The result is a one-micrometre thick hybrid material which acts as a semiconductor. By comparison, the silicon semiconductors in use today are several hundred times thicker. The semiconductors’ ability to conduct electricity may be affected by temperature, light or the addition of other atoms. Grafen consists of a single layer of carbon atoms. (Illustration: Wikimedia Commons). Fantastic potential
Graphene is the thinnest material known, and at the same time one of the strongest. It consists of a single layer of carbon atoms and is both pliable and transparent. The material conducts electricity and heat very effectively. And perhaps most importantly, it is very inexpensive to produce.
“Given that it’s possible to make semiconductors out of graphene instead of silicon, we can make semiconductor components that are both cheaper and more effective than the ones currently on the market,” explains Helge Weman of the Norwegian University of Science and Technology (NTNU). Dr Weman is behind the breakthrough discovery along with Professor Bjørn-Ove Fimland.
“A material comprising a pliable base that is also transparent opens up a world of opportunities, one we have barely touched the surface of,” says Dr Weman. “This may bring about a revolution in the production of solar cells and LED components. Windows in traditional houses could double as solar panels or a TV screen. Mobile phone screens could be wrapped around the wrist like a watch. In short, the potential is tremendous.” Broad-based public funding
The researchers have received assistance in gaining patents and founding a company from NTNU Technology Transfer AS, a collaborative partner to the programme entitled Commercialising R&D Results (FORNY2020) at the Research Council of Norway.

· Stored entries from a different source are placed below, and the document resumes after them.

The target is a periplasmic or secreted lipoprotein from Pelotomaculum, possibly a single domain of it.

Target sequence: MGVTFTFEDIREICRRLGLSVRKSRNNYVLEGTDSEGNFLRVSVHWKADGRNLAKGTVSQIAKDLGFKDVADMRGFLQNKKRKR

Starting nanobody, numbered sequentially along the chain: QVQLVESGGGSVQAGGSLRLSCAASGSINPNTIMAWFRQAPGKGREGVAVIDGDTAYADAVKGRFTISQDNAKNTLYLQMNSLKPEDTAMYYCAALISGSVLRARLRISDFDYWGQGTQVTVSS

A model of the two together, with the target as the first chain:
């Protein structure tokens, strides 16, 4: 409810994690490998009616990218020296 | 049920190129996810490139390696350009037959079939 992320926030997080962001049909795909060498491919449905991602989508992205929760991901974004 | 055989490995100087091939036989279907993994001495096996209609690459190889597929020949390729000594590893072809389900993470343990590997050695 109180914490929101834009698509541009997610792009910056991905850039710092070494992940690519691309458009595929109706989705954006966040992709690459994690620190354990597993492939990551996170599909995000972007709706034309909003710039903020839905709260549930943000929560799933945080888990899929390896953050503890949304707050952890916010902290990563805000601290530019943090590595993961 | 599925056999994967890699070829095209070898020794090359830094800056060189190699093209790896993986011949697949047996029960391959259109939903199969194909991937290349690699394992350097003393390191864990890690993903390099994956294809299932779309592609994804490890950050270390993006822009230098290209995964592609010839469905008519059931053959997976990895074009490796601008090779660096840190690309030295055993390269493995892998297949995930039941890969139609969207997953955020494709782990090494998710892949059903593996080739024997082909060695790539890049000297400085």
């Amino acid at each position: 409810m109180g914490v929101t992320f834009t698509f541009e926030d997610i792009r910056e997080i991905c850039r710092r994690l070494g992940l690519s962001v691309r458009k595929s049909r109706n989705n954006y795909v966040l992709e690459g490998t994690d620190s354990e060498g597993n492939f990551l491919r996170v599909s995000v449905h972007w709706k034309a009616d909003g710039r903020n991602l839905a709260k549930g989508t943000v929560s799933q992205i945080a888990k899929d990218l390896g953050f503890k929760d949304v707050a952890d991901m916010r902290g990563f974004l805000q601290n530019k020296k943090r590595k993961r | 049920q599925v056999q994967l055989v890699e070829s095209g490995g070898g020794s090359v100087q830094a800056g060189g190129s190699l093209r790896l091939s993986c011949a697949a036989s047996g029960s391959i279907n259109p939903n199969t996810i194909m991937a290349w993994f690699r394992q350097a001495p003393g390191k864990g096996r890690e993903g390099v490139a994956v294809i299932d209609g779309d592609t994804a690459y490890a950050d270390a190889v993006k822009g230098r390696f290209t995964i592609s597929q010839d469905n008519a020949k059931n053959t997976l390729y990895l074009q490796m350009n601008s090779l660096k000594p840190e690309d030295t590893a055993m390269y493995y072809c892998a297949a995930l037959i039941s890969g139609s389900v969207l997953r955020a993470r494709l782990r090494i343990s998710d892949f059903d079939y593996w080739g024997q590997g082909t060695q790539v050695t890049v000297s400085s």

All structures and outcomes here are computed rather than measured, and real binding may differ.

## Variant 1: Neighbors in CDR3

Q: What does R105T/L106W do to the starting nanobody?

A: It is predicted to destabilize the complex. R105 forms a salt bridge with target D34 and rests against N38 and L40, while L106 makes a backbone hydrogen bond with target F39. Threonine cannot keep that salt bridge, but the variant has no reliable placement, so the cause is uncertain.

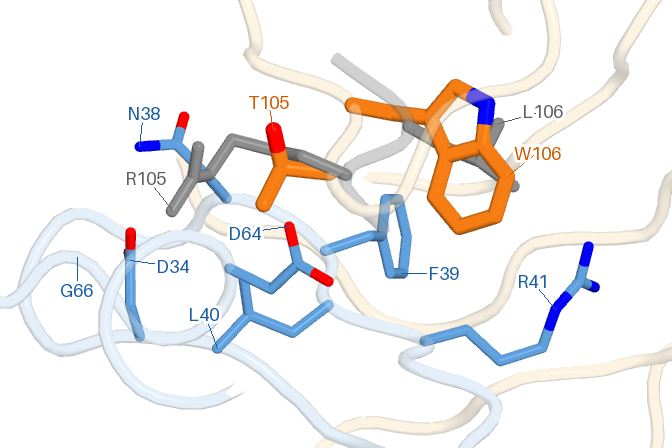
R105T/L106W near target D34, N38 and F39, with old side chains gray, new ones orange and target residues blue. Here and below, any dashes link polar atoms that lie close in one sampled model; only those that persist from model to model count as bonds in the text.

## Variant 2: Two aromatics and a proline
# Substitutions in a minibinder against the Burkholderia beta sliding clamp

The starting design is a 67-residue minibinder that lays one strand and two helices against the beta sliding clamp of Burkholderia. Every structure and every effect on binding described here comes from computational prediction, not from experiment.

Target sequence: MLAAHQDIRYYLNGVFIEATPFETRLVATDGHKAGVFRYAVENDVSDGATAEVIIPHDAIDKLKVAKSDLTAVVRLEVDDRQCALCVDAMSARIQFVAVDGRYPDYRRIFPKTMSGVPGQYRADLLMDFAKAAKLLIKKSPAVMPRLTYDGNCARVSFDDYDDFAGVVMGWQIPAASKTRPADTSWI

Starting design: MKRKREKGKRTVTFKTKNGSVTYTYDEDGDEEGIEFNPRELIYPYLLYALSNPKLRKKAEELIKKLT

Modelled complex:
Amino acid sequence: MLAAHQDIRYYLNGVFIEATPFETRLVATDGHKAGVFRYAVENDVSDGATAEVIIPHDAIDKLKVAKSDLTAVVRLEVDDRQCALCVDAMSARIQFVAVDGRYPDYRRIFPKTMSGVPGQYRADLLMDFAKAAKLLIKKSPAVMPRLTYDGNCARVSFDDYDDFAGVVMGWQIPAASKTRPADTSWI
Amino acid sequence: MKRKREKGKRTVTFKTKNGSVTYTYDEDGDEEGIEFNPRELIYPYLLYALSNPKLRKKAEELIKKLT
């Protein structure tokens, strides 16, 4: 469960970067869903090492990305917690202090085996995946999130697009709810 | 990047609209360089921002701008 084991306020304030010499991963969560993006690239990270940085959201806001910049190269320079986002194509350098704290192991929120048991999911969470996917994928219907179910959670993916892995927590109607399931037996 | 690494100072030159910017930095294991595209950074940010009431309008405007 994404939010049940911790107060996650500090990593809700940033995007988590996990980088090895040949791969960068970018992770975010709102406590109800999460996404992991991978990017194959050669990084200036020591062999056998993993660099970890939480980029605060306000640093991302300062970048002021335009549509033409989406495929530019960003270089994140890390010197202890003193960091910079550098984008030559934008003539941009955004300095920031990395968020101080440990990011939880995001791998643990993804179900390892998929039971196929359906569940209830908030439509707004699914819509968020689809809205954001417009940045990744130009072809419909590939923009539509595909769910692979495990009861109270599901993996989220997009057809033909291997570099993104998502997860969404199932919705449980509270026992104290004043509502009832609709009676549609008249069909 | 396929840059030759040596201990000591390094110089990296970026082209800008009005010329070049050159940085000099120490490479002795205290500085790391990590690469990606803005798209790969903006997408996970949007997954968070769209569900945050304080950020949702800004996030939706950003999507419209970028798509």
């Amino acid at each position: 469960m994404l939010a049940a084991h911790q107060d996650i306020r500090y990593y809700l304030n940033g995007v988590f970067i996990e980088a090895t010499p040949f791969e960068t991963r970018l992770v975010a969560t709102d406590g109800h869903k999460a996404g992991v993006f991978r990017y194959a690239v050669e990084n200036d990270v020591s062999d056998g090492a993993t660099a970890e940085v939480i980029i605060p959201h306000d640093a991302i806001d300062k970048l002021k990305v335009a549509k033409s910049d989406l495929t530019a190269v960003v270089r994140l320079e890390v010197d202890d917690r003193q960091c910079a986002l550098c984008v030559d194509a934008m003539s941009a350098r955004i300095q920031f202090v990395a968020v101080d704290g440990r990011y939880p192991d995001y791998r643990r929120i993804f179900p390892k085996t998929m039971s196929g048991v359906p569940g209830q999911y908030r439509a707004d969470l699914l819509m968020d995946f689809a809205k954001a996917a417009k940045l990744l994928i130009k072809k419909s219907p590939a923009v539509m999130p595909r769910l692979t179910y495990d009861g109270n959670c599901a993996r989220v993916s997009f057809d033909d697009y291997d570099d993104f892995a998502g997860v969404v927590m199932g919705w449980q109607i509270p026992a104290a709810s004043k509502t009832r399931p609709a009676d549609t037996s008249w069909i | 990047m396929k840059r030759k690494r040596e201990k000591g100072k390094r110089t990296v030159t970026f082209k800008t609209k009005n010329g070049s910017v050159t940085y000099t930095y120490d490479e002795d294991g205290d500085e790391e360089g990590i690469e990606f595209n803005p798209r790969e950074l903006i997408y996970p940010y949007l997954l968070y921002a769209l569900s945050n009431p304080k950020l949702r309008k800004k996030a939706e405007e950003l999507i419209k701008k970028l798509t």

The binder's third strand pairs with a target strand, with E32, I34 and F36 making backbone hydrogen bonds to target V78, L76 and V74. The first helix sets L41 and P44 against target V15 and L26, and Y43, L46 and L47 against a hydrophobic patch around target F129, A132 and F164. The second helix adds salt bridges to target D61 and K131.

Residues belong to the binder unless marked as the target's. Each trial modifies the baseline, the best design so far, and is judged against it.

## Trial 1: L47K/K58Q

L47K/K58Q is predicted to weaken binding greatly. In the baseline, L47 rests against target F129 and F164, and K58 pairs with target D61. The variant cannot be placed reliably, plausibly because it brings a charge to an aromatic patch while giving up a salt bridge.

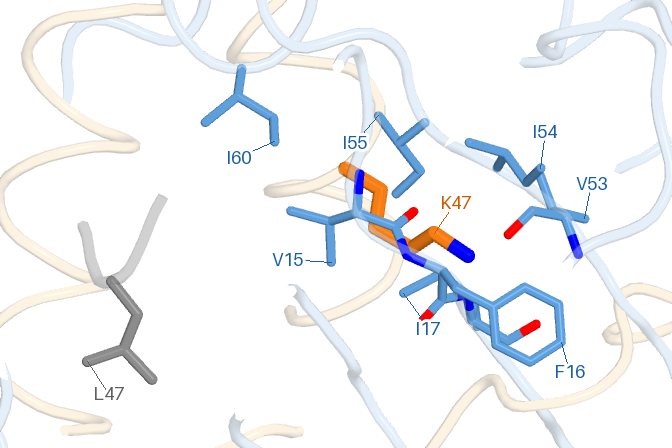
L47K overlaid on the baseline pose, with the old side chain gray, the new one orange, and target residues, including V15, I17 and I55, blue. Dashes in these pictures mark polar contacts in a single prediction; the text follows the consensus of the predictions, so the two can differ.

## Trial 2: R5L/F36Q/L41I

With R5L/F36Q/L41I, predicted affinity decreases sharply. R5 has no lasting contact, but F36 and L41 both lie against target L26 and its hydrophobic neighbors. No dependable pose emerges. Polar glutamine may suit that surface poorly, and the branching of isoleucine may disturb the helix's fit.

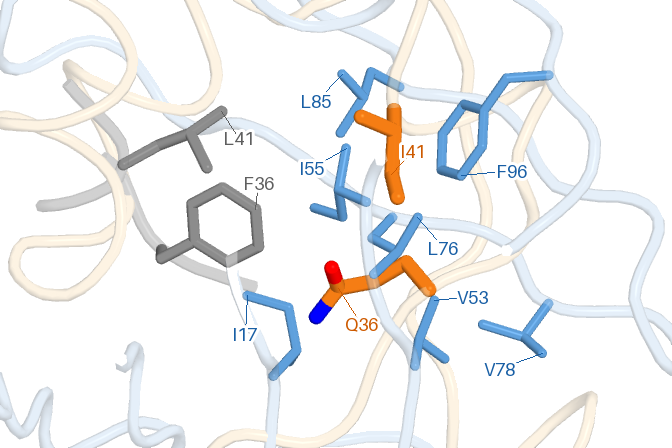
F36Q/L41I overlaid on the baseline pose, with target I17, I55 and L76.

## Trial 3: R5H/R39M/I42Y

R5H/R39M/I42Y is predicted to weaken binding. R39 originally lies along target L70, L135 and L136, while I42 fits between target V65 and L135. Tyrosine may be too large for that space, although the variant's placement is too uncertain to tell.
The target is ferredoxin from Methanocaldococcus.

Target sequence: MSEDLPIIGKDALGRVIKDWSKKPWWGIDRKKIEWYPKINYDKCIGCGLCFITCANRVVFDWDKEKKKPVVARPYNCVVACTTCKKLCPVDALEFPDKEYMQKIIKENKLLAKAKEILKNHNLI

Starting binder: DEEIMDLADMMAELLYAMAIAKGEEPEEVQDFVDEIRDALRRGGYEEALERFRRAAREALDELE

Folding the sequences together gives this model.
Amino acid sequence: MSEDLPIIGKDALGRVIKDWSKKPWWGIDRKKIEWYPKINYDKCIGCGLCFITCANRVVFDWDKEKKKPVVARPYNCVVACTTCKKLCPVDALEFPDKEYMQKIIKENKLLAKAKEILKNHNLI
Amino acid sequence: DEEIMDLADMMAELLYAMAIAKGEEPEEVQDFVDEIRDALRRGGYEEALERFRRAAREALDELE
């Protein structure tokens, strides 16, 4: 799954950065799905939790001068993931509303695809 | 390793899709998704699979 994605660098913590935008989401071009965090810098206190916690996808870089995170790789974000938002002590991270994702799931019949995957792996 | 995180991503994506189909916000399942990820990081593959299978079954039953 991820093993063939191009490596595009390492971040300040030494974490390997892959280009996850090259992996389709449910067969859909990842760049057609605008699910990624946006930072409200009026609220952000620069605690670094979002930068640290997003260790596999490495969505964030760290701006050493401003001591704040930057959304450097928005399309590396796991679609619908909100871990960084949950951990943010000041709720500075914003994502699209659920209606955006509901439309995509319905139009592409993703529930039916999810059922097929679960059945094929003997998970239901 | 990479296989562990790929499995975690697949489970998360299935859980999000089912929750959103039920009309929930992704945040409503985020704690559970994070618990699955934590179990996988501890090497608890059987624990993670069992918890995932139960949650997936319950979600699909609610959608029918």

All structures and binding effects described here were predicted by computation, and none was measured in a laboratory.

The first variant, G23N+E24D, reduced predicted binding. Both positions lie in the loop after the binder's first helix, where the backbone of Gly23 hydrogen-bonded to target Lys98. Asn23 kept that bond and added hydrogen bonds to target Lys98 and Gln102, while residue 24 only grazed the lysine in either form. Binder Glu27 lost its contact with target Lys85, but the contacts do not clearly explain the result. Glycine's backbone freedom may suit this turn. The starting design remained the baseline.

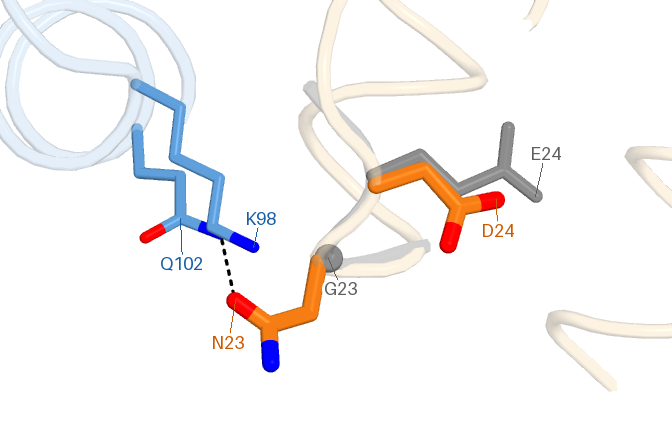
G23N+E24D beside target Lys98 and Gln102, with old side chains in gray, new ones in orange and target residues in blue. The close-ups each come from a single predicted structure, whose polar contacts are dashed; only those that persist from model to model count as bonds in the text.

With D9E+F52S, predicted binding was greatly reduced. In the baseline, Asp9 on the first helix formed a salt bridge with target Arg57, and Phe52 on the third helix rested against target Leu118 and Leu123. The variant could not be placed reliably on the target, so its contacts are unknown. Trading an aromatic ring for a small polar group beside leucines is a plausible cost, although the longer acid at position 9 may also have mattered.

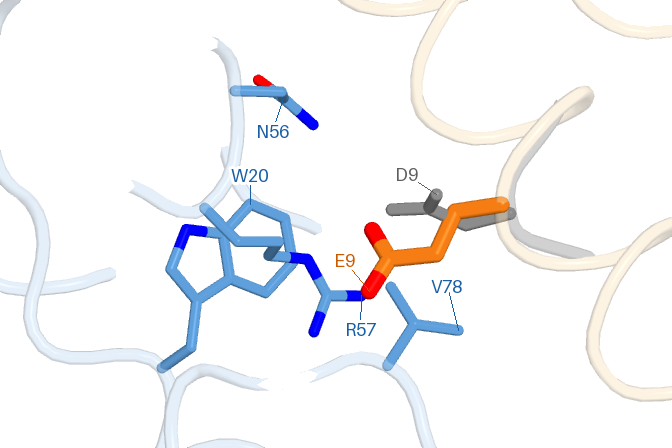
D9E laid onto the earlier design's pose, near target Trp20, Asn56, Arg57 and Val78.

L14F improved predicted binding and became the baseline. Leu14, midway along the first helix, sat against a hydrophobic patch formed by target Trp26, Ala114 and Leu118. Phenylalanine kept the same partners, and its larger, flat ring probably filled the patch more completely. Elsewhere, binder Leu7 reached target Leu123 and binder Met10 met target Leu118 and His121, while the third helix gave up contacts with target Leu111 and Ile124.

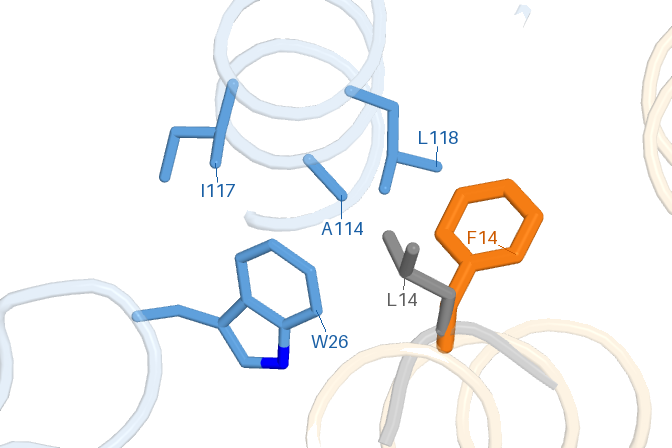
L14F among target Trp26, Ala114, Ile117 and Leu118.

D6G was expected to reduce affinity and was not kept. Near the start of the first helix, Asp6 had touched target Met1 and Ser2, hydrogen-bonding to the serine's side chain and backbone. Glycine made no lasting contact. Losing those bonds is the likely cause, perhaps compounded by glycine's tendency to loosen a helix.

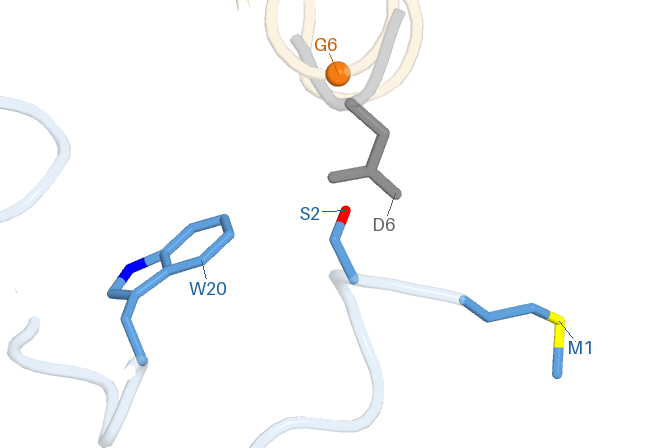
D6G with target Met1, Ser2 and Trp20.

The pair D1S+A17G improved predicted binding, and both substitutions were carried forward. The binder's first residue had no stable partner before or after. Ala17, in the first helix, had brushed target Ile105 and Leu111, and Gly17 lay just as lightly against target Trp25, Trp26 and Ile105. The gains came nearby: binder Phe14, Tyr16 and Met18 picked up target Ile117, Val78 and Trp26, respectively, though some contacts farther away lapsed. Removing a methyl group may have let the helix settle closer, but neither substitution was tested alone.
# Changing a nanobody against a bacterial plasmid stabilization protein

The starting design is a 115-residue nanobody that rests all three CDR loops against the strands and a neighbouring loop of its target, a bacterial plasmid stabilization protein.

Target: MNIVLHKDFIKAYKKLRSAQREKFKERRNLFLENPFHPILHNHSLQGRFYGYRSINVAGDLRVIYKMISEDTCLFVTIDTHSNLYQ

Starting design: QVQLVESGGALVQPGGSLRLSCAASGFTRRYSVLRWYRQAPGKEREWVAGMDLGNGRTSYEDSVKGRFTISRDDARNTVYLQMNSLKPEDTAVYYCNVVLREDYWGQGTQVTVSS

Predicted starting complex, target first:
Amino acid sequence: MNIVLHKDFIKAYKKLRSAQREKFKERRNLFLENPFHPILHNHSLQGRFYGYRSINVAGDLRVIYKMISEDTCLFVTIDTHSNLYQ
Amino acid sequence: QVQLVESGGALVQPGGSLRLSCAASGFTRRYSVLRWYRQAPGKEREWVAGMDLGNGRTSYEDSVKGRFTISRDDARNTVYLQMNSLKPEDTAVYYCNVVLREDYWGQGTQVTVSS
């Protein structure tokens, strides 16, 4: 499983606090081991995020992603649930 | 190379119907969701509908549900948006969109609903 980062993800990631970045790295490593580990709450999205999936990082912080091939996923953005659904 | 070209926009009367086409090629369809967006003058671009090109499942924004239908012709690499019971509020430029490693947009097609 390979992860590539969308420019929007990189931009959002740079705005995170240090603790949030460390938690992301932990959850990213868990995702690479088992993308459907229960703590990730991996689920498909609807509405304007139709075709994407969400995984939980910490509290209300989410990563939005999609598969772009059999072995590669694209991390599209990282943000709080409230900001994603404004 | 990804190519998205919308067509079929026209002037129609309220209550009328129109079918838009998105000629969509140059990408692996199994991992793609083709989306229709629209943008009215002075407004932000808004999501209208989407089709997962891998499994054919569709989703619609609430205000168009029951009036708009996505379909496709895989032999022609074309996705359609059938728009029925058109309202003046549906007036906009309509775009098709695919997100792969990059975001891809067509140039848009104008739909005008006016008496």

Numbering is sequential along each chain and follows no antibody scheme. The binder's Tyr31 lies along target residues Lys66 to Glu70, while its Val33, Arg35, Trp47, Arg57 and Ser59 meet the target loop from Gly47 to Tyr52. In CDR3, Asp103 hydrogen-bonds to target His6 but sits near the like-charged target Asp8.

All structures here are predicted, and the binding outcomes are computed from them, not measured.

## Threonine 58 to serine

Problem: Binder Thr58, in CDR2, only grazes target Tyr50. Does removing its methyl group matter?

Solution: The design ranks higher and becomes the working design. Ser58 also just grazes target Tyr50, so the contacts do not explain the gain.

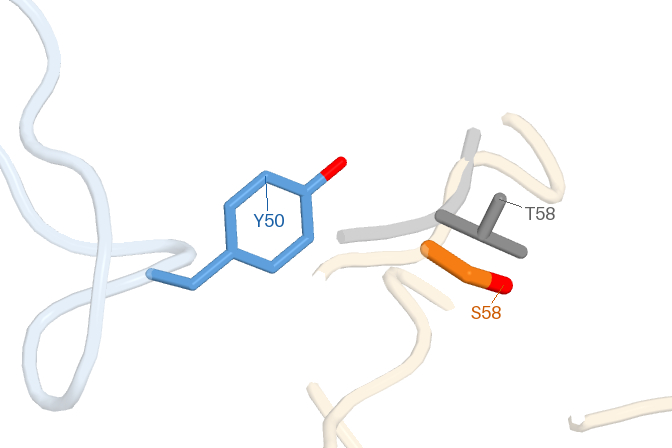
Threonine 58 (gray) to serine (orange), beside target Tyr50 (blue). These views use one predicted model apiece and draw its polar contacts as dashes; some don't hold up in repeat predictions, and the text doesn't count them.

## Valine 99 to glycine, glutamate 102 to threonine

However, the path to these remarkable findings started with basic research funded under the Research Council’s Clean Energy for the Future Programme (RENERGI) and the now-concluded programme, Nanotechnology and New Materials (NANOMAT), which initiated the findings.
This video explains the new material. (Video: CrayNano AS) Huge interest among electronics giants
The researchers will now begin to create prototypes directed towards specific areas of application. They have been in contact with giants in the electronics industry such as Samsung and IBM. “There is tremendous interest in producing semiconductors out of graphene, so it shouldn’t be difficult to find collaborative partners,” Dr Weman adds.
The researchers are hoping to have the new semiconductor hybrid materials on the commercial market in roughly five years.